Charity Leaders Dissect Google.org’s Shift in Strategy
March 12, 2009 | Read Time: 3 minutes
As Google.org, the technology company’s charitable arm, revamps its approach to philanthropy and changes its leadership, new questions are being raised about what’s next for the organization’s grant making.
Larry Brilliant, a physician with an eclectic background who was appointed to lead Google.org to much fanfare three years ago, will become “chief philanthropy evangelist,” while Megan Smith, the company’s vice president for new business development, will oversee the day-to-day operations of Google.org in addition to her current duties.

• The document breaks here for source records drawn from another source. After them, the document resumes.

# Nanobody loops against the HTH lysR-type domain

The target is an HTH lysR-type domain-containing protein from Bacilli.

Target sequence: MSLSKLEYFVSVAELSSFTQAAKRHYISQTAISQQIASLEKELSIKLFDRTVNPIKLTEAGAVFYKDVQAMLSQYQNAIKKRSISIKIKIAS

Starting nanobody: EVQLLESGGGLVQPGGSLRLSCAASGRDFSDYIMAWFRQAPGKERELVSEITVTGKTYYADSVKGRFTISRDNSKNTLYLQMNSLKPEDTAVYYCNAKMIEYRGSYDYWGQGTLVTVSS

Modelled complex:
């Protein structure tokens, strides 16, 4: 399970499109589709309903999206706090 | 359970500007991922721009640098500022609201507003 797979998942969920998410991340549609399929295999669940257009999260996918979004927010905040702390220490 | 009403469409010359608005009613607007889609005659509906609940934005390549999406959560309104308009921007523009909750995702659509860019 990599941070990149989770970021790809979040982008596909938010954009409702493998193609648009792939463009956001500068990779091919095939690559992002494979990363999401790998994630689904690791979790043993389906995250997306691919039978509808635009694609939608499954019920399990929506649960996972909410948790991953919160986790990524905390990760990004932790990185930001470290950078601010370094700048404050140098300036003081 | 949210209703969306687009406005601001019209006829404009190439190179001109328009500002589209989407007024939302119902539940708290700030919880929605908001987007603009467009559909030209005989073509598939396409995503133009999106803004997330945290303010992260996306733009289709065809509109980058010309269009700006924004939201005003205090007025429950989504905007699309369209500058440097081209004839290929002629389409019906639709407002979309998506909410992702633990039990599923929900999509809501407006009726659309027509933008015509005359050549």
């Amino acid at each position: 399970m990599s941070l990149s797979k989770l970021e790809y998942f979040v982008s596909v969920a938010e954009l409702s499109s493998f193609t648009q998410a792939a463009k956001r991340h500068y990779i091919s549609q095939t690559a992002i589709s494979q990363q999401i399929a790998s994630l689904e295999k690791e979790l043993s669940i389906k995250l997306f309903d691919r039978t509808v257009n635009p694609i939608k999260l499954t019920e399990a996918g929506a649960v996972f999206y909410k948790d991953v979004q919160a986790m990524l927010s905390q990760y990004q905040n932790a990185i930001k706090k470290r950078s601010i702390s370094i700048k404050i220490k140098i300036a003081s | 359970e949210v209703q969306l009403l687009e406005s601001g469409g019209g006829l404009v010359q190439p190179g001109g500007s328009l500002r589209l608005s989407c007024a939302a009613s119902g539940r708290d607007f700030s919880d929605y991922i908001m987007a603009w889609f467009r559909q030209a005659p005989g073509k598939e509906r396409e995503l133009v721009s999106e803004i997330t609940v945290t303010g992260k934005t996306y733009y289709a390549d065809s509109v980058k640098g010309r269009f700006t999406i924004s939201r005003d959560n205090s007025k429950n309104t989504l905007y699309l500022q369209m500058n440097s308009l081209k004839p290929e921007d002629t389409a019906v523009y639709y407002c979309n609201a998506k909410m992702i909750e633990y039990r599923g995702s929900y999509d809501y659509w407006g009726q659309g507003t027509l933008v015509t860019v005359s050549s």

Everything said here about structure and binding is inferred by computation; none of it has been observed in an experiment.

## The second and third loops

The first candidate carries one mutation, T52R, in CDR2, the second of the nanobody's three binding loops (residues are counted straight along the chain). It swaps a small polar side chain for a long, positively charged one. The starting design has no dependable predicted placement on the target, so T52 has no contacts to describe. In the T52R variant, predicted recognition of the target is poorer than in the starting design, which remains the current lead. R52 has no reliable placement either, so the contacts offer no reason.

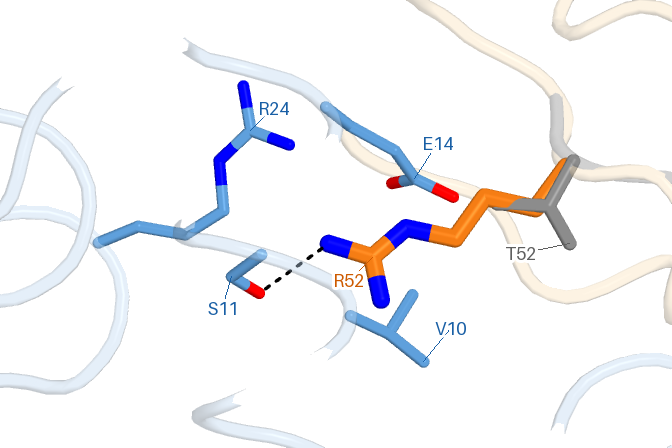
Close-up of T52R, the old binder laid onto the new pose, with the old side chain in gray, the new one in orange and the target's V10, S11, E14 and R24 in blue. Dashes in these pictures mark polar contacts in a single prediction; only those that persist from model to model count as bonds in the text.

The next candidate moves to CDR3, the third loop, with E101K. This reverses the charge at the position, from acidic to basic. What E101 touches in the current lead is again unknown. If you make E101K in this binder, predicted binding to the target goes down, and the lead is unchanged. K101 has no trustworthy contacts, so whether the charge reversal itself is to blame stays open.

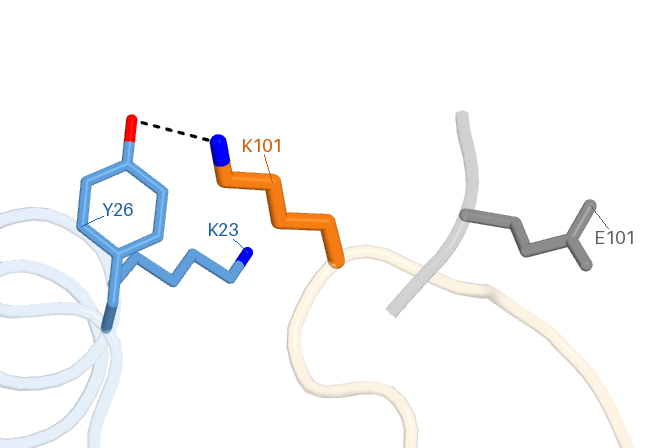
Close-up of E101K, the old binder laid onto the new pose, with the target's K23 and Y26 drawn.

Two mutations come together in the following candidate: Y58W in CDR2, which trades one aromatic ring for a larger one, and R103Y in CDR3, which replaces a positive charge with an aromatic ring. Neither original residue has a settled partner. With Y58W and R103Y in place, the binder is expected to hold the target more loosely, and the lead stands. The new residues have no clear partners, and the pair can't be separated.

Google.org will now focus more on engaging Google’s computer engineers in developing technology to help solve social and environmental problems.
“While we have been able to support some remarkable nonprofit organizations over the past three years, our greatest impact has come when we’ve attacked problems in ways that make the most of Google’s strengths in technology and information,” Dr. Brilliant wrote on Google.org’s blog.

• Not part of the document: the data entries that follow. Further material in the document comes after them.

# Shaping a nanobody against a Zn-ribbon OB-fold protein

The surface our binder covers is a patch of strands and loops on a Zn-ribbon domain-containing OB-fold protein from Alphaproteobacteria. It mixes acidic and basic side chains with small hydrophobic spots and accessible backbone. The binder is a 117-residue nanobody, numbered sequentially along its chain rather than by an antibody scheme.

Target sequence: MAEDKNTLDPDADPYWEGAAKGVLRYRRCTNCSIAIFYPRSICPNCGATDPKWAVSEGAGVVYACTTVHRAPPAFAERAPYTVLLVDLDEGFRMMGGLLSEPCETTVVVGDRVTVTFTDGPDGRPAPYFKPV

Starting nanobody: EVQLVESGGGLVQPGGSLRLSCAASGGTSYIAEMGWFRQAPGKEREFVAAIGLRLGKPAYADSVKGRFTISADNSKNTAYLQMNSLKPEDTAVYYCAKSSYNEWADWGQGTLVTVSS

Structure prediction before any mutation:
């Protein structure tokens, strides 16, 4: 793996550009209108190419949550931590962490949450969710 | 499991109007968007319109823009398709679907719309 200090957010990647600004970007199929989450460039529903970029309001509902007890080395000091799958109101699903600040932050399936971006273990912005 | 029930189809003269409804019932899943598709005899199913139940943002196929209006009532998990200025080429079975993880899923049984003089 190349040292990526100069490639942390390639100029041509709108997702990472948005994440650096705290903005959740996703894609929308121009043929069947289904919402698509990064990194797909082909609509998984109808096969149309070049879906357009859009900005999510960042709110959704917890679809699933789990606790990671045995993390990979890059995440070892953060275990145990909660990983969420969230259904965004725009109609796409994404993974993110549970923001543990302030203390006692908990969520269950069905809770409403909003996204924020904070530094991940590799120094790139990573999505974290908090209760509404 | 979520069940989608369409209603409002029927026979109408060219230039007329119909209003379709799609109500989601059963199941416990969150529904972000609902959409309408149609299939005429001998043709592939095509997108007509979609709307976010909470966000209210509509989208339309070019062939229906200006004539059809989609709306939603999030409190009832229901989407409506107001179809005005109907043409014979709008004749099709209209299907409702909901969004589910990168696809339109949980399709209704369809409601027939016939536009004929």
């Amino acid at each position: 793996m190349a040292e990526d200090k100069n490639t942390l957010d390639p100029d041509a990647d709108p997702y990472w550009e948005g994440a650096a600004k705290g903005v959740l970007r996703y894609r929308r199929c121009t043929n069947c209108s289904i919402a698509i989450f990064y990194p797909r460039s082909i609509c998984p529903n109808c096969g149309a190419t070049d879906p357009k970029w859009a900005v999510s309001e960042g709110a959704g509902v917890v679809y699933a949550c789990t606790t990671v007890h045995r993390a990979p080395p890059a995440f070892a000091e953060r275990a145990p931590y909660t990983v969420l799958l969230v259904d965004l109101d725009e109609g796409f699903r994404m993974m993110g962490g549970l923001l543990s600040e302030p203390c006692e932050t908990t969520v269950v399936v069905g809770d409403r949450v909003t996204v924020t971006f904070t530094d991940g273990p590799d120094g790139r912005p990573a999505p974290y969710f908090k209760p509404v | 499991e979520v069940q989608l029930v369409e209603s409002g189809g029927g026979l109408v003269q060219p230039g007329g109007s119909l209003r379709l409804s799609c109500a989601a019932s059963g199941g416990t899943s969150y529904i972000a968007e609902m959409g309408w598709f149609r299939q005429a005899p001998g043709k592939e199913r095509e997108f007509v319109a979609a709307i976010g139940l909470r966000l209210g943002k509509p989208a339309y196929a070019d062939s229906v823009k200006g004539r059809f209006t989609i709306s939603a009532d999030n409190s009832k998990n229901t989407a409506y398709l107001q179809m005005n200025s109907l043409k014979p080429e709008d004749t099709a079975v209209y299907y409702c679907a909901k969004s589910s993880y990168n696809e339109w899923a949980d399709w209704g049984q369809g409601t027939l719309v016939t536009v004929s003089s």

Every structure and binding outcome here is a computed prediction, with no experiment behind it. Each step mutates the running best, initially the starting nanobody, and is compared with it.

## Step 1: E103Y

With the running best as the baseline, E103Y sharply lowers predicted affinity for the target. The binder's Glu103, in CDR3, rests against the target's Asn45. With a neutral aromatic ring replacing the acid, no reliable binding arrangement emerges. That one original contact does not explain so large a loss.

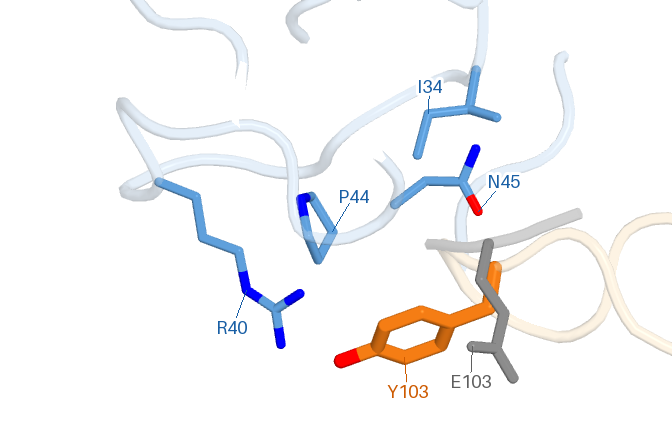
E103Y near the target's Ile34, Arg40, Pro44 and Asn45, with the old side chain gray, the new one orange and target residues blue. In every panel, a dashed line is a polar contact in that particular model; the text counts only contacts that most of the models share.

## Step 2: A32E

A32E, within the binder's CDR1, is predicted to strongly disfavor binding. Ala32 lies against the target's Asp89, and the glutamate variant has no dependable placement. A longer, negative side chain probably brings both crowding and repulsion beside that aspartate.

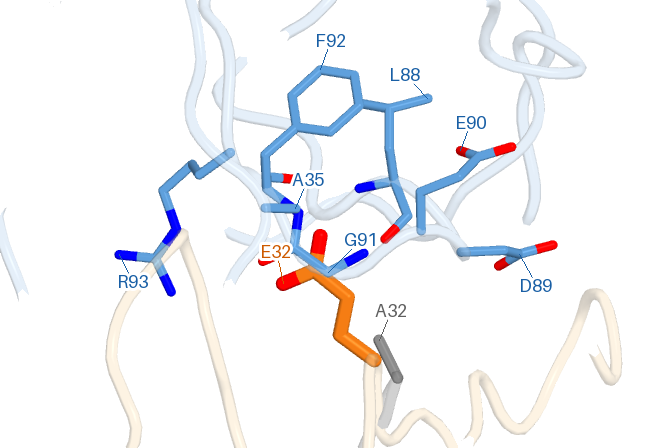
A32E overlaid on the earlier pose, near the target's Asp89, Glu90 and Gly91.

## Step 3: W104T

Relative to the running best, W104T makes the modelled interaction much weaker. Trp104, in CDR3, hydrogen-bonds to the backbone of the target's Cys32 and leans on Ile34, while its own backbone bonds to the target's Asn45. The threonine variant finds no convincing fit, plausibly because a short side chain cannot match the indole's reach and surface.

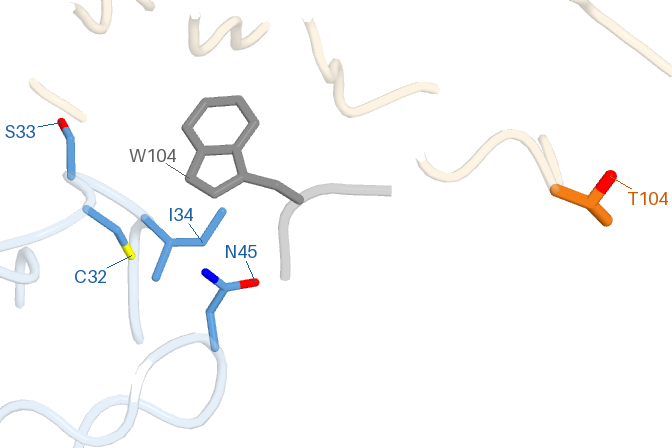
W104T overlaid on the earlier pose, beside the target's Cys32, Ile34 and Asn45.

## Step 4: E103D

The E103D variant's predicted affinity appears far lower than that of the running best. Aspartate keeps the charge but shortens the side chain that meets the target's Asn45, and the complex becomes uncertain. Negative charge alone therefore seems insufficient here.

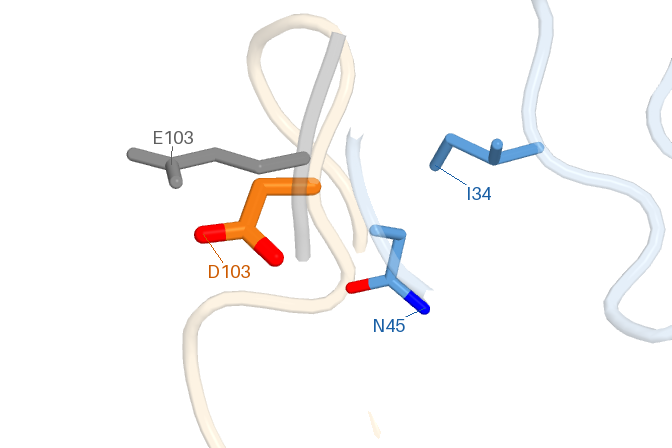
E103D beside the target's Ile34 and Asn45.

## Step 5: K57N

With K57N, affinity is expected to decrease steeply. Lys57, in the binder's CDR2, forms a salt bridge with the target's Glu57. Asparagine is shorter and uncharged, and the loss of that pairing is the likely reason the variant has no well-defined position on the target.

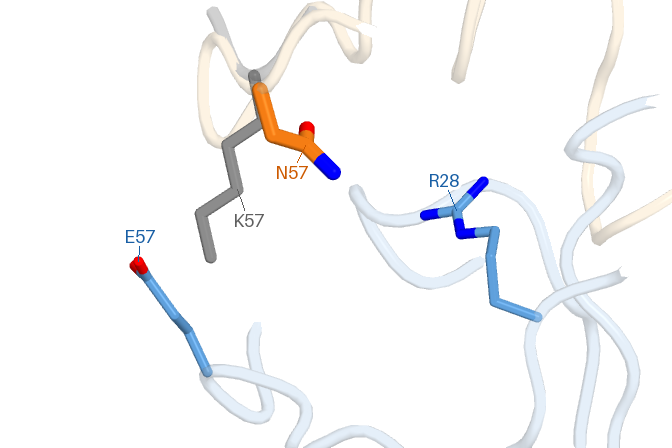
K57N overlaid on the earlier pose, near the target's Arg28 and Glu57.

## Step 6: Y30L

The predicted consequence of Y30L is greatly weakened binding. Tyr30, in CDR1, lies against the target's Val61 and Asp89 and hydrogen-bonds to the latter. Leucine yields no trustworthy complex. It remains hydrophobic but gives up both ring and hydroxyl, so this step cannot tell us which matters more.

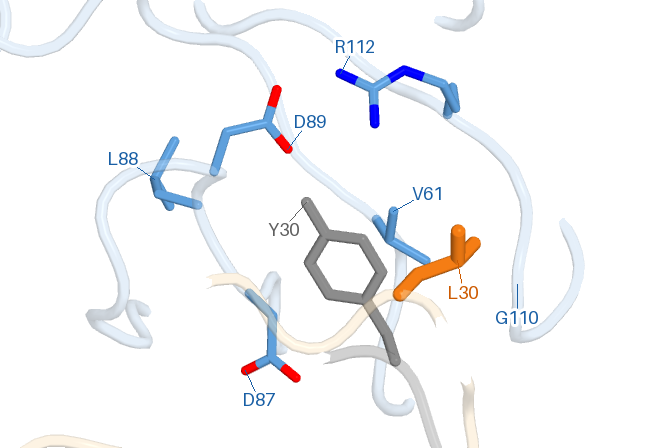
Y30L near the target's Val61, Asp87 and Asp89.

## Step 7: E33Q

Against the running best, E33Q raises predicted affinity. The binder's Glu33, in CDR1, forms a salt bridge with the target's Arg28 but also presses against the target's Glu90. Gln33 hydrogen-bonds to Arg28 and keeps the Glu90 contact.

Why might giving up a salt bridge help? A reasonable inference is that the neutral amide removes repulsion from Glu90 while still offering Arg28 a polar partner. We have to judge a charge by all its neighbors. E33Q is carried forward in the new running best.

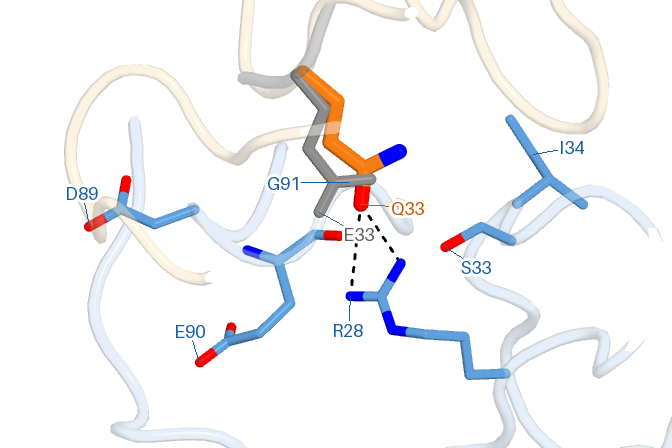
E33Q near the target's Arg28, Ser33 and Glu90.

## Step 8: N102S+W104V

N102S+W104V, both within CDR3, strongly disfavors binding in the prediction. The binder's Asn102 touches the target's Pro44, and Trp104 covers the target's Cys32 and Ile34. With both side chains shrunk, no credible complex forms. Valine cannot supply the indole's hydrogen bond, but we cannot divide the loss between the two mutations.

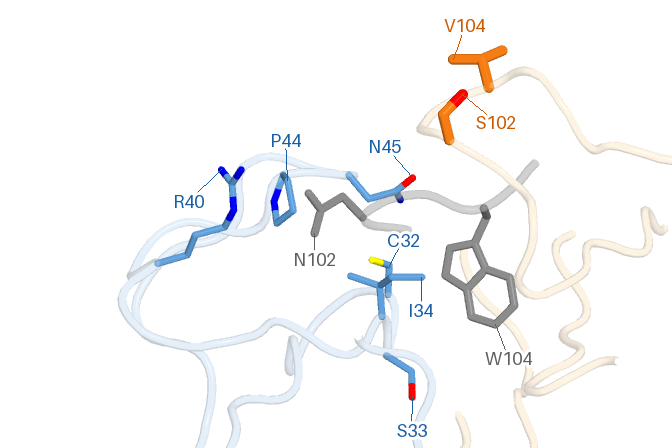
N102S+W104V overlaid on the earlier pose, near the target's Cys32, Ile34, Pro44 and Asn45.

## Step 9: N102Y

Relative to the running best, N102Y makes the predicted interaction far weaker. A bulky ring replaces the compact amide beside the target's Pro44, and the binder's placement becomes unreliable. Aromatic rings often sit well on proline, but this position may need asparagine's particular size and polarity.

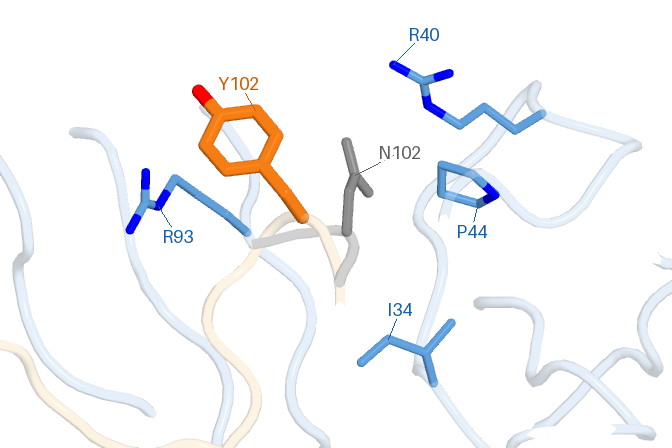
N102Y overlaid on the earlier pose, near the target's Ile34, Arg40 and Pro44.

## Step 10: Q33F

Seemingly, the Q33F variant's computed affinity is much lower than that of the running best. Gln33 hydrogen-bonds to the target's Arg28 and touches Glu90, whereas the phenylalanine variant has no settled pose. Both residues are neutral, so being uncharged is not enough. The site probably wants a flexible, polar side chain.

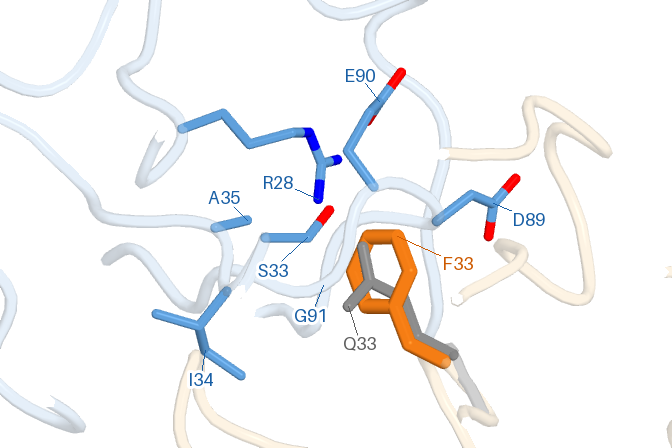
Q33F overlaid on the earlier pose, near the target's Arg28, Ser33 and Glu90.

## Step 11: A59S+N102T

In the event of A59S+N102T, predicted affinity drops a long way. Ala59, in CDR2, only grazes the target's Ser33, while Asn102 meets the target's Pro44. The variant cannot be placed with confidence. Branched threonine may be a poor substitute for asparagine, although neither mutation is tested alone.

As an example, he pointed to the company’s effort to track influenza cases by collecting and examining the terms people entered into Google Internet searches, a project that could help health officials predict where the disease will spread each winter.
Dr. Brilliant said that the company is assigning more engineers to its charitable work and that despite the sour economy it will meet the pledge it made in 2004 to provide 1 percent of equity and profits to philanthropy.
A spokeswoman for the company declined to comment further on the changes.
‘All Over the Map’
Google.org created a big splash when it was founded, in part because officials said it would combine for-profit investing and traditional grant making to solve major world problems.
Since its inception, it has committed more than $100-million in investments and grants to further its goals.
Jeff Trexler, a professor of social entrepreneurship at Pace University, in New York, said the shift now under way could help to refine Google.org’s programs, which include supporting clean energy, global health, antipoverty work, and education.
“It’s all over the map,” Mr. Trexler said.
He said the bad economy may also have contributed to Google.org’s decision to rely more on its personnel for charity work, noting that the company has recently made cuts in employee perks and other operating costs.
Siva Vaidhyanathan, an associate professor of media studies and law at the University of Virginia who is writing a book about Google, said the move to focus more on technology was not surprising, given the company’s “almost religious faith in the power of engineers to solve problems.”
He did caution that the approach may hamstring Google.org.
“If you think everything in the world is an engineering problem,” he said, “you’re approaching it with limited imagination and you’re probably also going to systematically reduce the variables in the problem.
“And most problems facing the human species are insanely complicated,” Mr. Vaidhyanathan said.
End to Small Loans
One cause the company will no longer contribute money to is efforts to build small businesses in Africa and Asia.
Google.org said in December that it would fulfill its financial commitments to such overseas entrepreneurial programs, but would not allocate more money to them.
One former beneficiary is TechnoServe, a charity with offices in Washington and Norwalk, Conn., that received about $5-million from Google to provide technical assistance to entrepreneurs in Tanzania and Ghana.
Bruce McNamer, the group’s chief executive, said he will miss Google’s financial support.
But he said he hoped to find other ways to work with the company, such as developing Google technology to help identify inefficiencies in agricultural supply chains.
“The money’s important, make no mistake,” he said. “But I think Google will continue to invest, just in a different form.”